Amid A Rise In Cryptocurrency Scams, The UK Financial Conduct Authority Reveals An Ongoing Investigation Into 50 Crypto Firms.
News source:
The Financial Conduct Authority (FCA), the UK's financial
watchdog, claims to have 50 current investigations into cryptocurrency business
operators, including criminal probes. The agency also revealed that it
investigated 300 cases relating to unregulated crypto asset enterprises over
the course of six months, from September 2021 to September 2022, noting that a
number of those cases could be tied to fraudulent operations. The FCA also
revealed that it has received 16,400 inquiries regarding potential crypto
frauds, up 33% from the same period in 2020.
Consumers reported 4,300 possible crypto frauds on the FCA's
ScamSmart website over the six-month period ending in September last year. This
greatly outnumbered the 1,600 reports for the next most common type of pension
transfer fraud, according to the authority. Crypto fraud checks on the FCA's
ScamSmart tool increased by 49% in the six months leading up to September 2021,
according to FCA data.
"When it comes to investing, consumers need to feel
confident, and the data we've released today demonstrates how common frauds
are. Before investing, make sure you know who you're dealing with, that they're
FCA-approved, and that you've done your homework to understand the dangers
involved "In a statement, FCA markets executive director Sarah Pritchard
said.

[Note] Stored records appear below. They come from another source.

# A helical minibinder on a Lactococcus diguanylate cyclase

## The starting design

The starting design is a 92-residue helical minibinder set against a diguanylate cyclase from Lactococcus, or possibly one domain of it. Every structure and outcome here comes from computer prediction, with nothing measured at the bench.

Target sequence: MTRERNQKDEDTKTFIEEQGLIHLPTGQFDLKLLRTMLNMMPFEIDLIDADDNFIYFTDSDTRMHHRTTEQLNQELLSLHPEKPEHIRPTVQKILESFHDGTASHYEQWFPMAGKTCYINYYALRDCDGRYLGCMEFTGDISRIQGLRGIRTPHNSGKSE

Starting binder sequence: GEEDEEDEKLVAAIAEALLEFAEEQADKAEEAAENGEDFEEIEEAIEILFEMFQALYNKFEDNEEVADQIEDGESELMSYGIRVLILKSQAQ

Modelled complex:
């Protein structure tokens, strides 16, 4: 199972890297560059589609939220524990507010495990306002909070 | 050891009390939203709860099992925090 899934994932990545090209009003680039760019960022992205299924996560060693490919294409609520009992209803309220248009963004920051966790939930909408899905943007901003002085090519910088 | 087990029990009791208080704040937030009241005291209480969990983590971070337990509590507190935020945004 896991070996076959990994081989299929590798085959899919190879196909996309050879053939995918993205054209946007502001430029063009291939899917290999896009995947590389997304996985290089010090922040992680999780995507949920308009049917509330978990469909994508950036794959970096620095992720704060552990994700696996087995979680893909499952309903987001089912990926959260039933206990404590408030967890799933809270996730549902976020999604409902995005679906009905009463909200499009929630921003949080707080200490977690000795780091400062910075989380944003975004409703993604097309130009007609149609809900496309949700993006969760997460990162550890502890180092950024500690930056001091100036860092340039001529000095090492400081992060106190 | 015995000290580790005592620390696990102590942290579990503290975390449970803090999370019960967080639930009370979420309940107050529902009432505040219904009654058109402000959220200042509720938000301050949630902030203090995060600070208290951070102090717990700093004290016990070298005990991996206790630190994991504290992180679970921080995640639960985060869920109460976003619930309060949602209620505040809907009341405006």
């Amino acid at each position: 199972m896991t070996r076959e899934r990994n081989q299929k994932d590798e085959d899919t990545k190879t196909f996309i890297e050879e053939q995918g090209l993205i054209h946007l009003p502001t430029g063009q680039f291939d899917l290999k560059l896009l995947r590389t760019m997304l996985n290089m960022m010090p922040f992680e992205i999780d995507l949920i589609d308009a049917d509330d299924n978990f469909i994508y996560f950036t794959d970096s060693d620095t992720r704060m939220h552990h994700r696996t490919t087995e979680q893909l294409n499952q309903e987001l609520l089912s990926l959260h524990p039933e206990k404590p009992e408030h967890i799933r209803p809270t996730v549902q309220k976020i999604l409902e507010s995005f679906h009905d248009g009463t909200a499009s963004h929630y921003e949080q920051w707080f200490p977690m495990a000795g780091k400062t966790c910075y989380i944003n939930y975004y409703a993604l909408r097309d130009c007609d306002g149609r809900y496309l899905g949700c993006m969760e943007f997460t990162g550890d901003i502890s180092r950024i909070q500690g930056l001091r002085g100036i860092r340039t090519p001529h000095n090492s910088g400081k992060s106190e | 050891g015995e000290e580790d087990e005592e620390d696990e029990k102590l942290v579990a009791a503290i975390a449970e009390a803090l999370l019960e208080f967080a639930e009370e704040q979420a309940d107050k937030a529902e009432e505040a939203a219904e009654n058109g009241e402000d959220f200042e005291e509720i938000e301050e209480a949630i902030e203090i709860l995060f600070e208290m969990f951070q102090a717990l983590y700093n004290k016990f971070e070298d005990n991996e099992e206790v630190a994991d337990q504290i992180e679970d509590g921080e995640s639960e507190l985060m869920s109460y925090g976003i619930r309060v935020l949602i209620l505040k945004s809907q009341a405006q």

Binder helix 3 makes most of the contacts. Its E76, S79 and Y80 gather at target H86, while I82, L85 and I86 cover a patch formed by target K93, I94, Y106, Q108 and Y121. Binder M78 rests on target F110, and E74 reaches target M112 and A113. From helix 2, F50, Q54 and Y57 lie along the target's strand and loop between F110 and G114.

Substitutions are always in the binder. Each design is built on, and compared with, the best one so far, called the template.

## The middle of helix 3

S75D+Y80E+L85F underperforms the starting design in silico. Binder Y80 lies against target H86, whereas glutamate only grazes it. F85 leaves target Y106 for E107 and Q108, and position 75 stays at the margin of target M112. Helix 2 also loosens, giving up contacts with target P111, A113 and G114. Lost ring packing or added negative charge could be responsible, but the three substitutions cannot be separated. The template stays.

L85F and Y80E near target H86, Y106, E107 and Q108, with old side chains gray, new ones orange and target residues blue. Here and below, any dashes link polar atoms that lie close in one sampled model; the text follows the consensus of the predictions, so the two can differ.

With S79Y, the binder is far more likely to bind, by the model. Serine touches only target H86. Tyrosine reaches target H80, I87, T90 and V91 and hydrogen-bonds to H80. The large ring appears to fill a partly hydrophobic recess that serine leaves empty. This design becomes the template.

The FCA keeps track of some 250 companies that "appear to be engaged
in crypto-asset activity that is not registered with the FCA for anti-money
laundering purposes."
While the FCA plays a limited role in crypto firm
registration for anti-money laundering purposes, it has no authority over
crypto assets. Unsuspecting customers have been enticed to invest in crypto
tokens that have been released without due diligence.
Cryptocurrencies' opaque nature also makes it difficult for
regulators to utilise traditional enforcement tactics to decrease the risk of
consumer harm. The FCA has already cautioned (via Investment Week) that its
current toolset is less successful than traditional financial products in
keeping the crypto market in check.
Susannah Streeter, a senior investing and markets analyst at
Hargreaves Lansdown, believes that tools like the watchdog's ScamSmart campaign
can help educate customers about fraud strategies and safeguard them.
"Rather than just flashing the warning lights about the
number of people being enticed into unsafe crypto investments and frauds,"
Streeter told Reuters, "the financial watchdog is now being a lot stricter
on banning dubious enterprises from entering the market."